November 12, 2004


A Message to John Moores

(Editor’s Note: Ben Hueso, recent candidate for San Diego Unified School Board, will on occasion be writing for La Prensa San Diego. We look forward to publishing his thoughts on education, politics, and other relevant issues to the Hispanic community, bringing his vast experiences and community involvement into his writings and to you the readers.)

By Ben Hueso

Over the years, Latinos made certain gains in ensuring access to education for their children at the collegiate level advocating for affirmative action programs that sought to correct social inequality. Today, all traces of affirmative action have been eliminated in our public universities and access to these universities by Latinos have been eliminated. In many instances, the same individuals that have affirmative action to thank for their educations and careers, have come out against it, or have refused to comment at all. Due to the current lack of cohesion and understanding within the Latino community of how to vote for our best interests, we have lost valuable ground in the battle of allocating resources for our best interests.

Although a small part of a larger concerted effort to deny social justice to people of color, San Diego Padres owner John Moores has come to personify the double standards in our society that promote economic and educational inequality. Through his efforts as a Regent of the University of California, John Moores has sought to undue any system of preference to people of color in the admissions process in taxpayer subsidized schools. The argument he has used to make our universities inaccessible to us is that only those students who have worked hard and have achieved high academic performance should be afforded a taxpayer subsidized education.
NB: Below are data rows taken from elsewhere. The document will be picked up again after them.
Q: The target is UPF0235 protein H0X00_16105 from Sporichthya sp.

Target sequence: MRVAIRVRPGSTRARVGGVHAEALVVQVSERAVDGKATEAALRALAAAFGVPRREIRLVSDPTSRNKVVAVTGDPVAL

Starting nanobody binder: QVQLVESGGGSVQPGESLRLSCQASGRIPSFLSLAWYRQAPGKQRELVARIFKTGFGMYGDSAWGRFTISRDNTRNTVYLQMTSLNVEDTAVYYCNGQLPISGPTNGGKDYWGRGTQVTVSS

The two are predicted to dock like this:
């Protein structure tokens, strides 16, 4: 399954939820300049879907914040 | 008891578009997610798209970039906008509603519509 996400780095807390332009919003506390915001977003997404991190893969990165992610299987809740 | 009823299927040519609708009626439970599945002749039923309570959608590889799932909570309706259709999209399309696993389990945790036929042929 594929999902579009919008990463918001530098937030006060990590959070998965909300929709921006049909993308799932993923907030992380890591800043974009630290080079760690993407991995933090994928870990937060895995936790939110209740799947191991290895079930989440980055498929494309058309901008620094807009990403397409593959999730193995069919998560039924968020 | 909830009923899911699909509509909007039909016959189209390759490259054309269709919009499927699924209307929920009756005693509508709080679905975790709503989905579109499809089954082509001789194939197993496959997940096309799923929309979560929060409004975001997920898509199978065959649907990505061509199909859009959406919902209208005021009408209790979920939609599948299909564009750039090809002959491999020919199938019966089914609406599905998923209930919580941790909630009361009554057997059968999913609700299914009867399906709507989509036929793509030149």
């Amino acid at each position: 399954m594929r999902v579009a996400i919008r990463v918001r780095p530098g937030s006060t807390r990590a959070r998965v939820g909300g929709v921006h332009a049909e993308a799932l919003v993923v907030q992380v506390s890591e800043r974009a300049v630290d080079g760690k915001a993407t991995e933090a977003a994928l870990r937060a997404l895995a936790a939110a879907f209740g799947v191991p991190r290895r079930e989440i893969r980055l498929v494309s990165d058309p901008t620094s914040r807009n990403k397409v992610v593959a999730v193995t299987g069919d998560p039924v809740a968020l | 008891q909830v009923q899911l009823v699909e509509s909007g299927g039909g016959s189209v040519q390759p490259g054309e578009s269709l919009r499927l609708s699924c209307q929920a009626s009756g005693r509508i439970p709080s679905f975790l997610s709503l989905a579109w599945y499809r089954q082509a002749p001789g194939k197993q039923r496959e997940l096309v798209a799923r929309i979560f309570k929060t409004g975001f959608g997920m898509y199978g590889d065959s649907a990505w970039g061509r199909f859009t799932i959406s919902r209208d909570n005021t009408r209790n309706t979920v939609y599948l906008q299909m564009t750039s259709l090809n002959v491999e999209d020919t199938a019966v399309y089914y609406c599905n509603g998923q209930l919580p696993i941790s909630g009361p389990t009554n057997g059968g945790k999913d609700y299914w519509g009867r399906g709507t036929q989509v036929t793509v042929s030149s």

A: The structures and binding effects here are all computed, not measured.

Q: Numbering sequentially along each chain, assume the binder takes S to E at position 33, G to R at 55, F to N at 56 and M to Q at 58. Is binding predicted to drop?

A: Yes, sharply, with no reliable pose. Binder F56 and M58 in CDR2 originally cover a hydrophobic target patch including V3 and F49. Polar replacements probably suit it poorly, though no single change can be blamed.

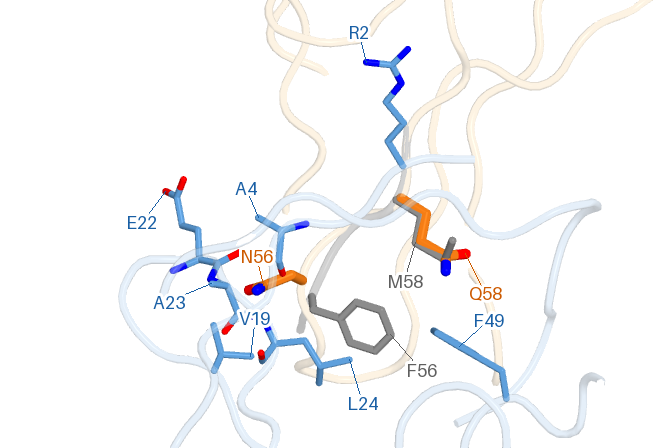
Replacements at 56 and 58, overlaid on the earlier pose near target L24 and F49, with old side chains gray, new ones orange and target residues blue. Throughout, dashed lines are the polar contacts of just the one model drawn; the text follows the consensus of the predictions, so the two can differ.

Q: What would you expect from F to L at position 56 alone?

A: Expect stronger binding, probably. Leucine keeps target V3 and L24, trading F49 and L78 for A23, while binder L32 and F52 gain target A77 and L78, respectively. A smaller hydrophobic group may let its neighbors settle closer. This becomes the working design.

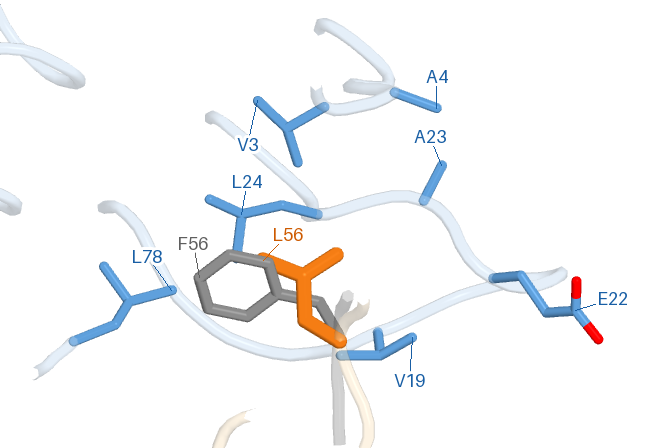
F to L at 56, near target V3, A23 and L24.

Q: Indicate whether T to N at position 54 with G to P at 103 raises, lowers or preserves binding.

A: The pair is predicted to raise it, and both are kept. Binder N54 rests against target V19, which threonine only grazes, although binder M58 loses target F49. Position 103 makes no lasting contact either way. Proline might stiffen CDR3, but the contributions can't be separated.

Even when statistics make it very clear that only those students whose parents have a college education have the highest likelihood of attending college. The intent of affirmative action was to break the circle of poverty by addressing educational equality.
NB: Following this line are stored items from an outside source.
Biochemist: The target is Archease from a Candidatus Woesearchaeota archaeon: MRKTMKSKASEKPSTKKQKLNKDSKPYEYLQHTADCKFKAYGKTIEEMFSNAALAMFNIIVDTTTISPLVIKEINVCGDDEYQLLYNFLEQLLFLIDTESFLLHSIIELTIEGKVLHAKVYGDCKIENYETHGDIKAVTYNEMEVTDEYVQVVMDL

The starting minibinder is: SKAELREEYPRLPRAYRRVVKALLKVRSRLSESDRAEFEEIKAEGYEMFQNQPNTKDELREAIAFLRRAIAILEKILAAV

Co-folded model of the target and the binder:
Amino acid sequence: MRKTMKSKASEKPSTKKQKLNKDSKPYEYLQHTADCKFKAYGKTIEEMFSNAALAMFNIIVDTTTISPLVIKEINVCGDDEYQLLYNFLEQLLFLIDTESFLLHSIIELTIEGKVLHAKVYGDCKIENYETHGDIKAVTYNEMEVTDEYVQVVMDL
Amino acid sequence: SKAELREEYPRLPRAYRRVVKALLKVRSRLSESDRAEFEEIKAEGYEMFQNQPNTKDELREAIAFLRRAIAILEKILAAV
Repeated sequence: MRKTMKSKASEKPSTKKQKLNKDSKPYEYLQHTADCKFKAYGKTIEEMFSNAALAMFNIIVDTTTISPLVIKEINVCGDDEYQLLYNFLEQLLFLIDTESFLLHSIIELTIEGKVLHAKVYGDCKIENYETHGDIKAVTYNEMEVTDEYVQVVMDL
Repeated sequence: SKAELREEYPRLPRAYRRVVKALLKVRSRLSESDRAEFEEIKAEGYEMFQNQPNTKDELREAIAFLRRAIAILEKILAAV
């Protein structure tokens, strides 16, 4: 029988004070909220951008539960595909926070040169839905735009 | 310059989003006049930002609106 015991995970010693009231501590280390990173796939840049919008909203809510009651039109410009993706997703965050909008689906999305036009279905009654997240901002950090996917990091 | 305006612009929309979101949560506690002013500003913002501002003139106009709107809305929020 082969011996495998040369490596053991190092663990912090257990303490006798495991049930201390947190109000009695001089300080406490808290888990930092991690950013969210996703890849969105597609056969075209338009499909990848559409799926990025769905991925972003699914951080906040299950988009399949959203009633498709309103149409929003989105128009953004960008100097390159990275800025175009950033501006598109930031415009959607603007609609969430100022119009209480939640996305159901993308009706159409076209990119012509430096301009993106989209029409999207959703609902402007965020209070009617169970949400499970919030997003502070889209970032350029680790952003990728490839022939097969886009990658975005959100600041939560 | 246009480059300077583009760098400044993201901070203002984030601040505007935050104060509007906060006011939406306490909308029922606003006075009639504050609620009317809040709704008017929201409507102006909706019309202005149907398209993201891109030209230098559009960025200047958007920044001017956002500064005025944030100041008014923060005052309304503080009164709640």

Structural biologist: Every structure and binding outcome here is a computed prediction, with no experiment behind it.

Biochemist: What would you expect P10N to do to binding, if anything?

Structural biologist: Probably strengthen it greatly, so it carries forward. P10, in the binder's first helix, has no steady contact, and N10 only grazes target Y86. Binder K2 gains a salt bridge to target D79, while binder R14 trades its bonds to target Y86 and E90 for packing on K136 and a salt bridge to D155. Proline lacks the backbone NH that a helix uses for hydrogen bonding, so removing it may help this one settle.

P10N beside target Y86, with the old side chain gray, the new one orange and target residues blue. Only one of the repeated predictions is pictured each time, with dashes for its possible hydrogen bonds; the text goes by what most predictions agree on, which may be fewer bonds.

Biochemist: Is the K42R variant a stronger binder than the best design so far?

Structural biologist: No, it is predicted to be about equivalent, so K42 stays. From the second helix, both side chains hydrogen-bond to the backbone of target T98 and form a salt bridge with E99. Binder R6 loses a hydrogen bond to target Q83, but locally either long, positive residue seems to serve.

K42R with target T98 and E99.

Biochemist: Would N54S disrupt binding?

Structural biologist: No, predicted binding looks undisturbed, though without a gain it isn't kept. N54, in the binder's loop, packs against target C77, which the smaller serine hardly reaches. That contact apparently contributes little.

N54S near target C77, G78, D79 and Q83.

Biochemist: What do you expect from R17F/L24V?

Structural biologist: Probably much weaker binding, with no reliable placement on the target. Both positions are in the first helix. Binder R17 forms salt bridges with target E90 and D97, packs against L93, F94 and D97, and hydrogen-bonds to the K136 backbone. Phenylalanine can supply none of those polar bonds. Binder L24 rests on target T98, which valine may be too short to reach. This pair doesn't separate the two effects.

While highly ironic, it is not unusual that the harshest critic of affirmative action in education is a person whom has benefited from affirmative action in business. Several years ago, while making a case to receive government subsidies to build a ballpark, John Moores argued that the Padres organization needed government subsidies to build a ballpark in order to become a more competitive ball club. The argument was that as one of the poorer ball clubs, the Padres could not compete at the same level as other “better run” ball clubs. “Voters, have pity on our poor multimillion dollar ball club and give us your hard earned taxpayer dollars to build us a better ballpark.” In doing so, voters believed that a ball club with more resources would be able to field a more competitive team. The generous voters, feeling completely responsible for not having the richest ball club in America, voted to subsidize the Padres organization and passed Proposition C which has brought us a ballpark and the Padres more wealth. While it is amazing that such contradictory policies should come from someone that has benefited from corporate welfare, it is becoming more commonplace in our society.
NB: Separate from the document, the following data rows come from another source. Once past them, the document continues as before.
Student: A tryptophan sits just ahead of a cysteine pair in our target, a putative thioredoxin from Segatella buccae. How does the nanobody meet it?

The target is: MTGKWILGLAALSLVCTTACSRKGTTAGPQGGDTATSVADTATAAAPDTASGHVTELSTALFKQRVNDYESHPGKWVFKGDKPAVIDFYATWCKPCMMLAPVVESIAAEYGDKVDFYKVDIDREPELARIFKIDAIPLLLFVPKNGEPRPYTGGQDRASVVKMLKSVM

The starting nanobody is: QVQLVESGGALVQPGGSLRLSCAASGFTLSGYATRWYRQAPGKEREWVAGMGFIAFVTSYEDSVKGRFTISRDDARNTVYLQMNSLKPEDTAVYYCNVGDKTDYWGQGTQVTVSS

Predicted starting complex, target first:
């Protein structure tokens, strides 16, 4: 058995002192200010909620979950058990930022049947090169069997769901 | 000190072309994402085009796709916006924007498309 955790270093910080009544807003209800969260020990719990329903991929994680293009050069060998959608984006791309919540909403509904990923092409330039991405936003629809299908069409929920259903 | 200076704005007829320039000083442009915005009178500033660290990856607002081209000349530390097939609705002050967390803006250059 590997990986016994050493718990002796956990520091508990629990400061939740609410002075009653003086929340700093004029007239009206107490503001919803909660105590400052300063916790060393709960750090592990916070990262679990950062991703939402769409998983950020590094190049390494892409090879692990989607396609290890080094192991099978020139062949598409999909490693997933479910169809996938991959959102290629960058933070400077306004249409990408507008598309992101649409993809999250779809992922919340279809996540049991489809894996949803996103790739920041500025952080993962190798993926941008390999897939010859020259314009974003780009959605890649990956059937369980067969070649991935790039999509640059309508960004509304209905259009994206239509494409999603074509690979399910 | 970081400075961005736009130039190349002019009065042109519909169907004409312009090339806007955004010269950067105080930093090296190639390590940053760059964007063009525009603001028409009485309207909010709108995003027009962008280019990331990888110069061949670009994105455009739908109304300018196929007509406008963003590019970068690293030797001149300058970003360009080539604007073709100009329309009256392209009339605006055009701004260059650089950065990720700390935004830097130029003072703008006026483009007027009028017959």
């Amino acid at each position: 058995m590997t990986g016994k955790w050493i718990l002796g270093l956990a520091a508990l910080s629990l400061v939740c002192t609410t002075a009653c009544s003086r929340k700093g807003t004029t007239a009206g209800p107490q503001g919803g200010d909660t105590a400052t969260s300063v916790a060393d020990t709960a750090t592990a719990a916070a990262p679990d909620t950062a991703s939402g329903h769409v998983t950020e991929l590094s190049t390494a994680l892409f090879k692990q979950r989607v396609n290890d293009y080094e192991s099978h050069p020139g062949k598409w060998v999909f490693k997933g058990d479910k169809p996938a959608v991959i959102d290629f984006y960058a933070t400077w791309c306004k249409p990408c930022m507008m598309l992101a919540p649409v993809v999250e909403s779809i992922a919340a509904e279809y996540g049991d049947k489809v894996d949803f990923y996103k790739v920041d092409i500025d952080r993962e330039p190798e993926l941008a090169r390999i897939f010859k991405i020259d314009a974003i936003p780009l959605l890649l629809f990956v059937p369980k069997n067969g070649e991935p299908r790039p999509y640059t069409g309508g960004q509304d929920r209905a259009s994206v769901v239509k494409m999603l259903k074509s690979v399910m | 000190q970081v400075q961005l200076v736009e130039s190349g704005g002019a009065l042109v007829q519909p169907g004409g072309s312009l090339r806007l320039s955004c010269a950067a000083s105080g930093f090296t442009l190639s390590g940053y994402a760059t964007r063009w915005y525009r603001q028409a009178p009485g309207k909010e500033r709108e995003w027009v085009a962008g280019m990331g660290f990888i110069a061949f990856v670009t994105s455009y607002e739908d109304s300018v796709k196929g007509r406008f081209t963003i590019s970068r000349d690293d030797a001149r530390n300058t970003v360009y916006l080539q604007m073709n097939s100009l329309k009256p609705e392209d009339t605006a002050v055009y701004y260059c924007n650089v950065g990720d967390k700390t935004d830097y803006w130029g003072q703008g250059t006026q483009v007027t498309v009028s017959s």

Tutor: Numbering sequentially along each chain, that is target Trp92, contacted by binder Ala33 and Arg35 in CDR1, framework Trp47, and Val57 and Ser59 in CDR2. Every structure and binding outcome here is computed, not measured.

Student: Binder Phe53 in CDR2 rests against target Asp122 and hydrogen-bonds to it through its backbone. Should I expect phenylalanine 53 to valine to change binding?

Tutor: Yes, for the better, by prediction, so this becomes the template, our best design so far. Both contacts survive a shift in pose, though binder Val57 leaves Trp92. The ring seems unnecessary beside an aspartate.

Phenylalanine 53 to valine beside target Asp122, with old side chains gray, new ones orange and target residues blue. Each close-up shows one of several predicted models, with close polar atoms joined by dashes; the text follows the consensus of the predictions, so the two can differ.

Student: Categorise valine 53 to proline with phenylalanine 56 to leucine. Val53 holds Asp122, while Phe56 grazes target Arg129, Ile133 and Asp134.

While I would not to rush on passing judgment on someone who does not speak our language or understand our plight, I do believe in bridging the communication divide by appealing to someone in their own language. I would say: “Mr. Moores, in each of our children, we have thousands of baseball clubs. They are not the richest baseball clubs and are new to the league, so they haven’t had the opportunity to build an economic base. They need government subsidy to compete with the better financed and better managed baseball clubs. Help us in making our baseball clubs more competitive. Now we need your vote as a UC Regent to give our children the education that they need to lift their families out of poverty and to teach them how to vote. While we know that you certainly gain from our ignorance since we consistently vote for you and your interests above our own, you have to take pity on a group of people that increasingly votes to give away our very small share of the American dream. Of all the ethnic groups, Latinos were your largest support base: 61% having voted to approve Proposition C.”

When you look at the previous two elections and see that Latinos have voted largely against their own interests to elect a governor and a president, you can only feel sadness for the current state of our community. Sixty percent of Latinos in California voted for Schwarze-negger, and 42 percent of Latinos voted for Bush. What we are saying is that we believe our children do not deserve the education that we received. We are generous Christians who believe in giving and not receiving. The people who have need more and the people who do not have need less. Never have Latinos been in a more desperate social situation. While now a formidable social force in terms of population, Latinos are a muscular giant with a very low I.Q.: We direct our muscles at hurting ourselves...

We have to stop trying to gain acceptance as patriotic Americans by bashing ourselves in the heads and not be afraid to identify ourselves as a part of a larger group of misrepresented Americans. We need to wake up everyday and fight for our children. We need to stop encouraging people to take away our futures. We need to understand that the Latino banker is in the same boat as the Latino in prison if we ever plan to lift ourselves by our bootstraps and launch ourselves into the future. While we can’t do anything about the private universities owned by the wealthy for the benefit of the wealthy, let’s not loose our negotiating power to influence policies that favor us in the public universities that we help finance. While we have identified equality in contracting by gaining access to government tax dollars in business, we need to identify equality in the public university as a priority to our community. Let’s send a message that we want our tax dollars to be spent on something we value highly: Our Children. Let’s get together and pass our own proposition. We’ll call it: Proposition C se puede!